--- Problem requirements ---
The answer must consist of the records below, repeated exactly.

--- Given records ---
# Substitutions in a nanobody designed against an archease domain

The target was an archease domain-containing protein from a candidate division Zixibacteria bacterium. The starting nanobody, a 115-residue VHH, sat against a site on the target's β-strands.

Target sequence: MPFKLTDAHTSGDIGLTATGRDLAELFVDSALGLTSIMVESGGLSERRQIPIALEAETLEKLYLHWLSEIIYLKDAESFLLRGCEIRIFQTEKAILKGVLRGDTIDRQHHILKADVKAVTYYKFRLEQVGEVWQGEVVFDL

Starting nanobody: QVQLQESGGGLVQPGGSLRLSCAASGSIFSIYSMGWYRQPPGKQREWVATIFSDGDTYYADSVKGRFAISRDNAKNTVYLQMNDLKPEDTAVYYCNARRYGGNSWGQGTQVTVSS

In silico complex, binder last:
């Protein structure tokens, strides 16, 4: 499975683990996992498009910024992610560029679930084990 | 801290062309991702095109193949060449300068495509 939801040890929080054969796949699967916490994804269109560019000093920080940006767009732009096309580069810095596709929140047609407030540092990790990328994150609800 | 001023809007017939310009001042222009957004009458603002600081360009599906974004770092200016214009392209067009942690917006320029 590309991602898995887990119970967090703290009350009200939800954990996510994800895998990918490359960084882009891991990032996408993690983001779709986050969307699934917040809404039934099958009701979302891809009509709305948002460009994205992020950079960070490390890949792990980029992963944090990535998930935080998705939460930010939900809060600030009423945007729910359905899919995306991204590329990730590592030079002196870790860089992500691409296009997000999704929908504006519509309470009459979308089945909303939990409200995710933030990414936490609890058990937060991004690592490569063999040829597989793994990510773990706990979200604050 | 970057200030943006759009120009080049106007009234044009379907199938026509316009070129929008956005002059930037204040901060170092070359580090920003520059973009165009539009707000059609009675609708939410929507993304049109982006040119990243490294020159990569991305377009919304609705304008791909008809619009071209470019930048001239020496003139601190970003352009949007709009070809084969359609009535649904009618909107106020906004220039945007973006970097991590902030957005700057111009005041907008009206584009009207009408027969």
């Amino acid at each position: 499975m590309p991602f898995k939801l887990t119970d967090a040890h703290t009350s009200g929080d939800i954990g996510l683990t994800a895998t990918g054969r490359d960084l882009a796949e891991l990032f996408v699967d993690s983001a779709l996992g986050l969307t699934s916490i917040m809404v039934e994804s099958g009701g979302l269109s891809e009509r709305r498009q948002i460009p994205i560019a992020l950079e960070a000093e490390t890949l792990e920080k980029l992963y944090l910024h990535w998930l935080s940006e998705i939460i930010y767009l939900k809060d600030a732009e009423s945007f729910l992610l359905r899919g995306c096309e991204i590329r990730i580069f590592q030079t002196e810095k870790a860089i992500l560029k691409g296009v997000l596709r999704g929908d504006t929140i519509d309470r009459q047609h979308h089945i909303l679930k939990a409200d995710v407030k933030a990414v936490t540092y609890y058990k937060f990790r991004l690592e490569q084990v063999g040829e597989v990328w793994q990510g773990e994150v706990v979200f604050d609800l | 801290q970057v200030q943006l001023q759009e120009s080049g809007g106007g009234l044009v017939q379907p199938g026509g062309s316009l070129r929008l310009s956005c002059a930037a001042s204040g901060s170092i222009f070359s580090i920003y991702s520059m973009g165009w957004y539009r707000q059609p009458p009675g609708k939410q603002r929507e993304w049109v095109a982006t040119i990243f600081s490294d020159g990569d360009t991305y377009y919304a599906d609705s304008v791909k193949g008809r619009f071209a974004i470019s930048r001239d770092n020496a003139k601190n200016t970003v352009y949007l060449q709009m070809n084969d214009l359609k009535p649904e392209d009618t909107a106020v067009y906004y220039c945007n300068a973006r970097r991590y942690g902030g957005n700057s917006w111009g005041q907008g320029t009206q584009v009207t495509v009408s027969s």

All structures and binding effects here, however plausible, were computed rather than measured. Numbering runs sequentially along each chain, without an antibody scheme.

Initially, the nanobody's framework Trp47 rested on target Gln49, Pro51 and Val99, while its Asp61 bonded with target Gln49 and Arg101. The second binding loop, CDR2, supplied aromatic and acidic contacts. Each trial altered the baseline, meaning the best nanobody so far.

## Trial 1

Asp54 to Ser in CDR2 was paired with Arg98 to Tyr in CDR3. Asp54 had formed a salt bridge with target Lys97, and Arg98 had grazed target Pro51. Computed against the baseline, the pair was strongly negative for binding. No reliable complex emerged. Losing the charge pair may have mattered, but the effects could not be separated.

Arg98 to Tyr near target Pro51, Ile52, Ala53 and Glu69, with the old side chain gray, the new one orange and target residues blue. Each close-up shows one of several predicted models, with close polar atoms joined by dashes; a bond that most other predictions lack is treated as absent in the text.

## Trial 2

--- Reply ---
# Substitutions in a nanobody designed against an archease domain

The target was an archease domain-containing protein from a candidate division Zixibacteria bacterium. The starting nanobody, a 115-residue VHH, sat against a site on the target's β-strands.

Target sequence: MPFKLTDAHTSGDIGLTATGRDLAELFVDSALGLTSIMVESGGLSERRQIPIALEAETLEKLYLHWLSEIIYLKDAESFLLRGCEIRIFQTEKAILKGVLRGDTIDRQHHILKADVKAVTYYKFRLEQVGEVWQGEVVFDL

Starting nanobody: QVQLQESGGGLVQPGGSLRLSCAASGSIFSIYSMGWYRQPPGKQREWVATIFSDGDTYYADSVKGRFAISRDNAKNTVYLQMNDLKPEDTAVYYCNARRYGGNSWGQGTQVTVSS

In silico complex, binder last:
């Protein structure tokens, strides 16, 4: 499975683990996992498009910024992610560029679930084990 | 801290062309991702095109193949060449300068495509 939801040890929080054969796949699967916490994804269109560019000093920080940006767009732009096309580069810095596709929140047609407030540092990790990328994150609800 | 001023809007017939310009001042222009957004009458603002600081360009599906974004770092200016214009392209067009942690917006320029 590309991602898995887990119970967090703290009350009200939800954990996510994800895998990918490359960084882009891991990032996408993690983001779709986050969307699934917040809404039934099958009701979302891809009509709305948002460009994205992020950079960070490390890949792990980029992963944090990535998930935080998705939460930010939900809060600030009423945007729910359905899919995306991204590329990730590592030079002196870790860089992500691409296009997000999704929908504006519509309470009459979308089945909303939990409200995710933030990414936490609890058990937060991004690592490569063999040829597989793994990510773990706990979200604050 | 970057200030943006759009120009080049106007009234044009379907199938026509316009070129929008956005002059930037204040901060170092070359580090920003520059973009165009539009707000059609009675609708939410929507993304049109982006040119990243490294020159990569991305377009919304609705304008791909008809619009071209470019930048001239020496003139601190970003352009949007709009070809084969359609009535649904009618909107106020906004220039945007973006970097991590902030957005700057111009005041907008009206584009009207009408027969």
């Amino acid at each position: 499975m590309p991602f898995k939801l887990t119970d967090a040890h703290t009350s009200g929080d939800i954990g996510l683990t994800a895998t990918g054969r490359d960084l882009a796949e891991l990032f996408v699967d993690s983001a779709l996992g986050l969307t699934s916490i917040m809404v039934e994804s099958g009701g979302l269109s891809e009509r709305r498009q948002i460009p994205i560019a992020l950079e960070a000093e490390t890949l792990e920080k980029l992963y944090l910024h990535w998930l935080s940006e998705i939460i930010y767009l939900k809060d600030a732009e009423s945007f729910l992610l359905r899919g995306c096309e991204i590329r990730i580069f590592q030079t002196e810095k870790a860089i992500l560029k691409g296009v997000l596709r999704g929908d504006t929140i519509d309470r009459q047609h979308h089945i909303l679930k939990a409200d995710v407030k933030a990414v936490t540092y609890y058990k937060f990790r991004l690592e490569q084990v063999g040829e597989v990328w793994q990510g773990e994150v706990v979200f604050d609800l | 801290q970057v200030q943006l001023q759009e120009s080049g809007g106007g009234l044009v017939q379907p199938g026509g062309s316009l070129r929008l310009s956005c002059a930037a001042s204040g901060s170092i222009f070359s580090i920003y991702s520059m973009g165009w957004y539009r707000q059609p009458p009675g609708k939410q603002r929507e993304w049109v095109a982006t040119i990243f600081s490294d020159g990569d360009t991305y377009y919304a599906d609705s304008v791909k193949g008809r619009f071209a974004i470019s930048r001239d770092n020496a003139k601190n200016t970003v352009y949007l060449q709009m070809n084969d214009l359609k009535p649904e392209d009618t909107a106020v067009y906004y220039c945007n300068a973006r970097r991590y942690g902030g957005n700057s917006w111009g005041q907008g320029t009206q584009v009207t495509v009408s027969s």

All structures and binding effects here, however plausible, were computed rather than measured. Numbering runs sequentially along each chain, without an antibody scheme.

Initially, the nanobody's framework Trp47 rested on target Gln49, Pro51 and Val99, while its Asp61 bonded with target Gln49 and Arg101. The second binding loop, CDR2, supplied aromatic and acidic contacts. Each trial altered the baseline, meaning the best nanobody so far.

## Trial 1

Asp54 to Ser in CDR2 was paired with Arg98 to Tyr in CDR3. Asp54 had formed a salt bridge with target Lys97, and Arg98 had grazed target Pro51. Computed against the baseline, the pair was strongly negative for binding. No reliable complex emerged. Losing the charge pair may have mattered, but the effects could not be separated.

Arg98 to Tyr near target Pro51, Ile52, Ala53 and Glu69, with the old side chain gray, the new one orange and target residues blue. Each close-up shows one of several predicted models, with close polar atoms joined by dashes; a bond that most other predictions lack is treated as absent in the text.

## Trial 2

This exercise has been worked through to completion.